--- Supplied records ---

BEGIN

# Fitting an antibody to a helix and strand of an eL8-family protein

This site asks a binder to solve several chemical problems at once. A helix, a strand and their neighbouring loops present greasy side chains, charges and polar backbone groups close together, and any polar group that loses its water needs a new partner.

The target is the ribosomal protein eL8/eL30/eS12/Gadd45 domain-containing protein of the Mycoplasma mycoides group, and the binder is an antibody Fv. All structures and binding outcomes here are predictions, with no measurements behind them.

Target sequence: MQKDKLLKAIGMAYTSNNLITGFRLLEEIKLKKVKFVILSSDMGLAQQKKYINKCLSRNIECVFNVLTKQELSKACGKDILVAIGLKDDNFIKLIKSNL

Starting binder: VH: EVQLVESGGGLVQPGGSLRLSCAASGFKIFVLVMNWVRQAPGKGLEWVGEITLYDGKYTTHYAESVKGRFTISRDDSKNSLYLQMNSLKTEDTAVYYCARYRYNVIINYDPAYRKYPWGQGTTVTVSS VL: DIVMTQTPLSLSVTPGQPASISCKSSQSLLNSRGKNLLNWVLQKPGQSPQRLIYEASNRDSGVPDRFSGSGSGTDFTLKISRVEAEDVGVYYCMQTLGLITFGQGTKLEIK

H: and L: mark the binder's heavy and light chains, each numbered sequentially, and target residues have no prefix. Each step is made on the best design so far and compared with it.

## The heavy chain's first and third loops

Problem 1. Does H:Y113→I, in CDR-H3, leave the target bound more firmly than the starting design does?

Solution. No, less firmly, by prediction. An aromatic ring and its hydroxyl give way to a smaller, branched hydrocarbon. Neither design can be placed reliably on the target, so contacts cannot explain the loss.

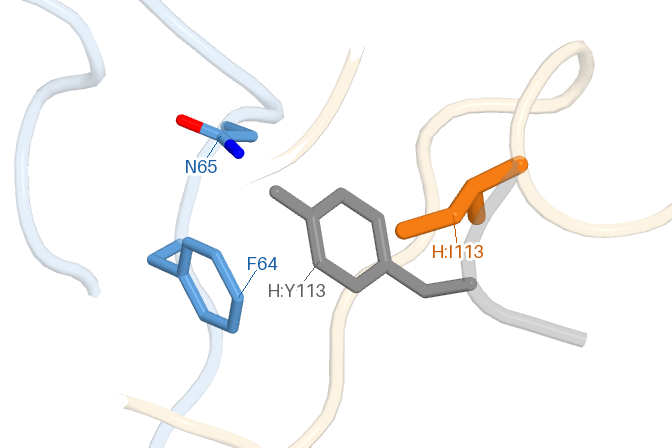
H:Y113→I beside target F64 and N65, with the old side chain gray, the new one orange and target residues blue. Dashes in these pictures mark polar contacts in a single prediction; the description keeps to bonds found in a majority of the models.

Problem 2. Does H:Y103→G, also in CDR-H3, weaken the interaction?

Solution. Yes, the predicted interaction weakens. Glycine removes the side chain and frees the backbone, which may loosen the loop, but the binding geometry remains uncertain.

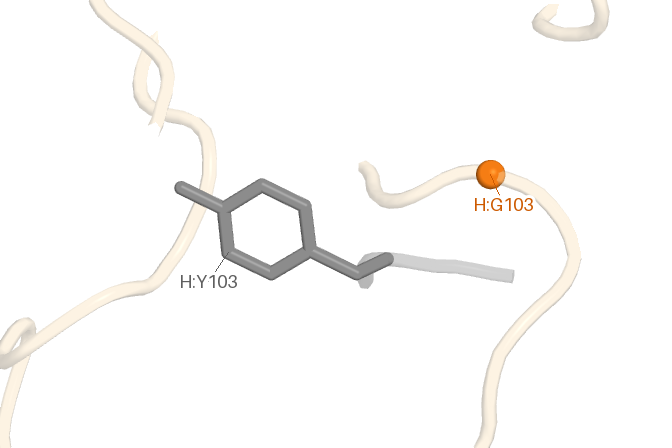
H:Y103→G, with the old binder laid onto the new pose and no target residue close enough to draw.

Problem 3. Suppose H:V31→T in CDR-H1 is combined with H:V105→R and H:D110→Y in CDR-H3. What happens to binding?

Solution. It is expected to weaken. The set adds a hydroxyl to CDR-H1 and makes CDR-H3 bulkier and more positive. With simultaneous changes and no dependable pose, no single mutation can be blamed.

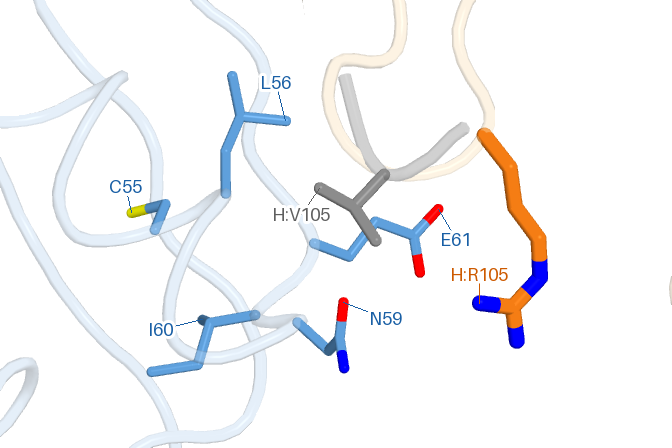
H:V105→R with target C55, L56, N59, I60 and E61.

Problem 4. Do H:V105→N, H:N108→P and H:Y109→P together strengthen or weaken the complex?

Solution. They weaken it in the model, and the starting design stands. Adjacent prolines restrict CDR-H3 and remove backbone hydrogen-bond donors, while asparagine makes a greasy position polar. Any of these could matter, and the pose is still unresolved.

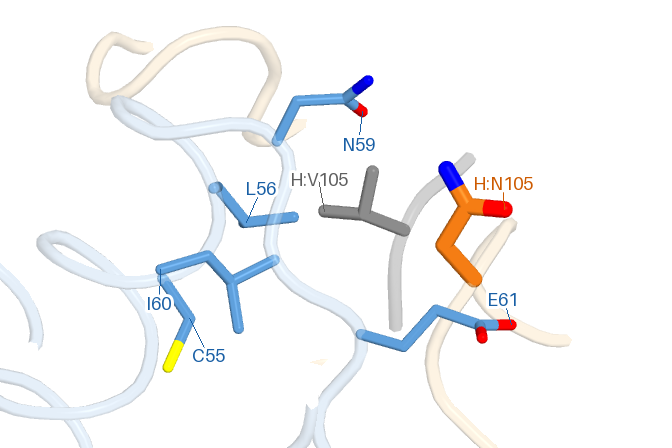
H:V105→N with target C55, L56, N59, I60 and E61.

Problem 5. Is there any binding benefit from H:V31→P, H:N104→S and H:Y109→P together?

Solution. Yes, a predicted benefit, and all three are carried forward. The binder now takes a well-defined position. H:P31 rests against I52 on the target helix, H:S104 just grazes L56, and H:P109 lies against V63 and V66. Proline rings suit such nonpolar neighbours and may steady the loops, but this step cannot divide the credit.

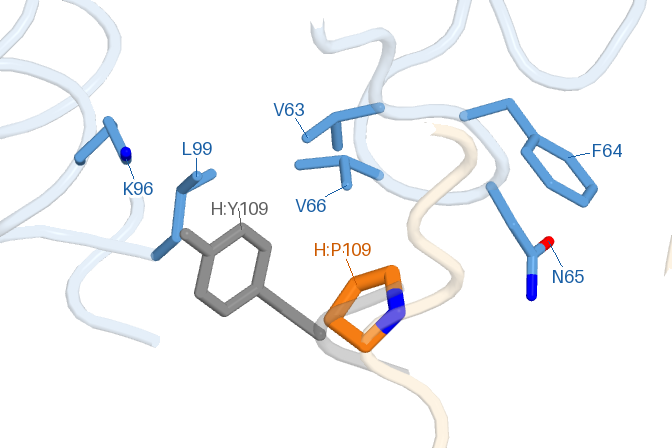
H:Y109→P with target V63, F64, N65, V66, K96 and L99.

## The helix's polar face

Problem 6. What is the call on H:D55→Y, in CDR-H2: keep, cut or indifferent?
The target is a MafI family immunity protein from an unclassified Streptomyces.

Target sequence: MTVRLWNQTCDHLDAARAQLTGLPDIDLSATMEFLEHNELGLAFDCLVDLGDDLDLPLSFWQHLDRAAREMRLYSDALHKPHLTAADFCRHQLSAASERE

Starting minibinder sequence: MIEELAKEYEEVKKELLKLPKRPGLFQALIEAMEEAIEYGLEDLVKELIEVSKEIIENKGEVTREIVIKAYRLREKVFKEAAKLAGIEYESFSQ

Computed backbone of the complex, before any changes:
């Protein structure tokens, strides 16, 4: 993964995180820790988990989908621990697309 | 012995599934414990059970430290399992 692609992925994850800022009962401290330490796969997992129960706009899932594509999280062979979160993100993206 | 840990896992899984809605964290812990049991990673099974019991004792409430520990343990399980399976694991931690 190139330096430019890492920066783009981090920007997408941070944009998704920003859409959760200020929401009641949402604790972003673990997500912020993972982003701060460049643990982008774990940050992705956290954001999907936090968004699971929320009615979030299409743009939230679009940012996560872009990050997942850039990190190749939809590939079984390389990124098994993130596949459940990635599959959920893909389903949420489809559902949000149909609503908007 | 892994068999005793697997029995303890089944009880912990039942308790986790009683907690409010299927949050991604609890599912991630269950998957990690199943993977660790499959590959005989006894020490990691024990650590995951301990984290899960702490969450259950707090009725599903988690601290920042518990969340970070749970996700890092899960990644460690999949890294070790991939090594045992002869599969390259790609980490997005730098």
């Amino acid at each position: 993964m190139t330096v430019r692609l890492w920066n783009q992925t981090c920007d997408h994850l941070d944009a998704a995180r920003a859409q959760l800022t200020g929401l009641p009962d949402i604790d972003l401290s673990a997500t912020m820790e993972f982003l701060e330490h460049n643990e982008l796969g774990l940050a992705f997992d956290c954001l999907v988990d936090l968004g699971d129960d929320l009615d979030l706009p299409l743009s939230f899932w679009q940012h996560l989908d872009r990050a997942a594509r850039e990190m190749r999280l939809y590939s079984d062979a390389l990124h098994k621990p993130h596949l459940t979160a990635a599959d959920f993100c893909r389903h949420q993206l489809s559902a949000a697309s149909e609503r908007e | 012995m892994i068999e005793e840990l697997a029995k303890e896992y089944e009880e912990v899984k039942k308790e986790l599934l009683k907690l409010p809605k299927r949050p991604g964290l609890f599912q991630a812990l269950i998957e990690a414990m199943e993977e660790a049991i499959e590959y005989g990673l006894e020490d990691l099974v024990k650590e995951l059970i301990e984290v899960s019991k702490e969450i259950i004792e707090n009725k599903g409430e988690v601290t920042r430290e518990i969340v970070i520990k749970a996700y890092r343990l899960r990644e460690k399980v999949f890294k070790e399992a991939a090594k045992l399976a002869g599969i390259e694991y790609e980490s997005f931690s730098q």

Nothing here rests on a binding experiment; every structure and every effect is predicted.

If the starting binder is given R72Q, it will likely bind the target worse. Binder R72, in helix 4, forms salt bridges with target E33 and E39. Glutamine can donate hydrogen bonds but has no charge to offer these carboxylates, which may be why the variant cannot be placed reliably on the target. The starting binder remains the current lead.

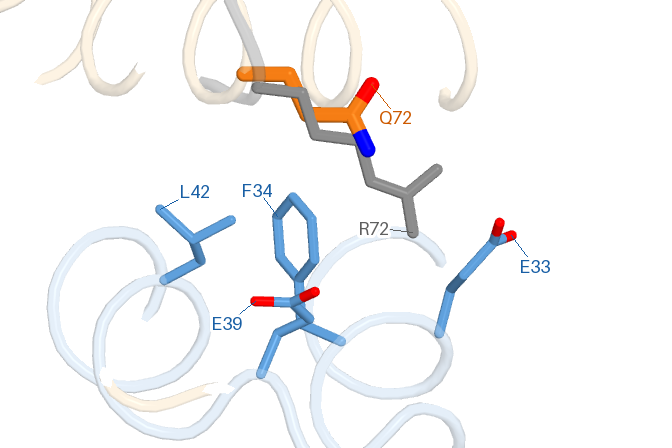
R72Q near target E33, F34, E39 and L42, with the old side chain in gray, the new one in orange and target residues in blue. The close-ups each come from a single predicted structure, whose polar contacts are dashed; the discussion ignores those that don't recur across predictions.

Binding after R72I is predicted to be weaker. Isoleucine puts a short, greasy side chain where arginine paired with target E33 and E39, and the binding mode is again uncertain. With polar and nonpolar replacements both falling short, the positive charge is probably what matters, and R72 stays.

END

--- What you should do ---
Gather up every line from the listing above in which the word "interaction" occurs.

--- Worked solution ---
Problem 2. Does H:Y103→G, also in CDR-H3, weaken the interaction?
Solution. Yes, the predicted interaction weakens. Glycine removes the side chain and frees the backbone, which may loosen the loop, but the binding geometry remains uncertain.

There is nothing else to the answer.